> **Task objective**: Scan the records for the string "predicted" and copy every line that holds it.

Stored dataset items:
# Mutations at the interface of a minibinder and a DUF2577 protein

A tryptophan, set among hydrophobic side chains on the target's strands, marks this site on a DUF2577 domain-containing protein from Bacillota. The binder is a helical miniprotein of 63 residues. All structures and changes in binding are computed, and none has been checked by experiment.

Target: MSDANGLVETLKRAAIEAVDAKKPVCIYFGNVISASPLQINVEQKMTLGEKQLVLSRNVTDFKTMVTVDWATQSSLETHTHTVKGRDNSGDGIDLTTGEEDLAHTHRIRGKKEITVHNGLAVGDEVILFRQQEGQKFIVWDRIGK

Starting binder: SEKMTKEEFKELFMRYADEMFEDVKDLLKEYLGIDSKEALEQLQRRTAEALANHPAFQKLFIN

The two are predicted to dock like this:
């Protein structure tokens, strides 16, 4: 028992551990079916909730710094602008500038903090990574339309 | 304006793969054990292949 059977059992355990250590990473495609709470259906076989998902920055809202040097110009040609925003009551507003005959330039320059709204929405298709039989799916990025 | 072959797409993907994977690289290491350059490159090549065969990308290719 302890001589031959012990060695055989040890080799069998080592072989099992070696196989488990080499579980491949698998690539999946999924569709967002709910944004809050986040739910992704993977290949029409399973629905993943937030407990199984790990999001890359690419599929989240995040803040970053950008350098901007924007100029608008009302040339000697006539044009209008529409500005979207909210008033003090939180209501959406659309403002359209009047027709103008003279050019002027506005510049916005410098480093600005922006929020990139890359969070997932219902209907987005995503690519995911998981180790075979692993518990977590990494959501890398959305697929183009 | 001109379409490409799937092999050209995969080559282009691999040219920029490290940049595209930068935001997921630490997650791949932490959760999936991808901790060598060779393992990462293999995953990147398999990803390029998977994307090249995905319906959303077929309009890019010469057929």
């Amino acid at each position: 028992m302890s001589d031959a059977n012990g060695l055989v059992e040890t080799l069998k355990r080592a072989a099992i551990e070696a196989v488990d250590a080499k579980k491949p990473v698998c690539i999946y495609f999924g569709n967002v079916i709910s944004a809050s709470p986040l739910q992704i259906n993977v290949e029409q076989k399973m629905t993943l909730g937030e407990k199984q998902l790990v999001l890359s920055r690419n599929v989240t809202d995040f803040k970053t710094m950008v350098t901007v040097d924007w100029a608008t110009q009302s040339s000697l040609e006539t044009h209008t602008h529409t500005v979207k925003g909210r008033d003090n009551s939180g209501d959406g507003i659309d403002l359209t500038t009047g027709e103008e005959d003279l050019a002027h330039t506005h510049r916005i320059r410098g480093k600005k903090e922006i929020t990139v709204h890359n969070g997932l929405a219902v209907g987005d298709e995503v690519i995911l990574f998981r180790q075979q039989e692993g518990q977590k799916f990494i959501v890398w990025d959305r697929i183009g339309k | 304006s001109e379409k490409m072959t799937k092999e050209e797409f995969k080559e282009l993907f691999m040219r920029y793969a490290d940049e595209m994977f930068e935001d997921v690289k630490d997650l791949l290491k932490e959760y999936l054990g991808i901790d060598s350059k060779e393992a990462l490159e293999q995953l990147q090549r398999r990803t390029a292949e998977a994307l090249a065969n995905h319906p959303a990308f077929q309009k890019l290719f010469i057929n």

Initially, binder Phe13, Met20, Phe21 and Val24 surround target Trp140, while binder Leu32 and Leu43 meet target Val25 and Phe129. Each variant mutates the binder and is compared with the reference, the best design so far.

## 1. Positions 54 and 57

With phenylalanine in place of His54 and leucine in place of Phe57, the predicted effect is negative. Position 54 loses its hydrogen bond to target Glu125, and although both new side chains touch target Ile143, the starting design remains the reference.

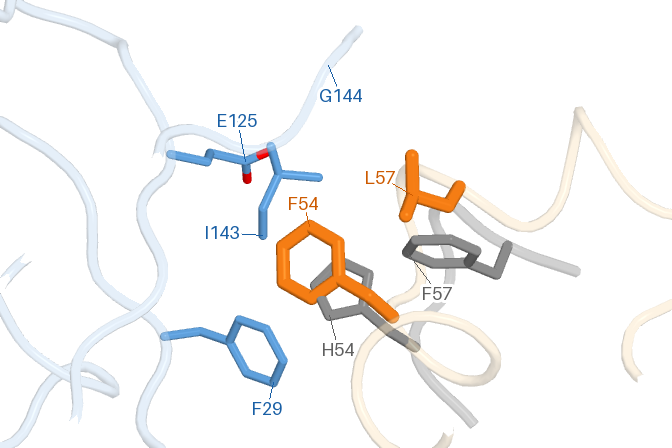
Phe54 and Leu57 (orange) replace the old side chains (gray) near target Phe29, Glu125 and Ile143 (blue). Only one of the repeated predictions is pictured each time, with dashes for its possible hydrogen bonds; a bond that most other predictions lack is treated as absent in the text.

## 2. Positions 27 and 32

> **Solution**:
The two are predicted to dock like this:
With phenylalanine in place of His54 and leucine in place of Phe57, the predicted effect is negative. Position 54 loses its hydrogen bond to target Glu125, and although both new side chains touch target Ile143, the starting design remains the reference.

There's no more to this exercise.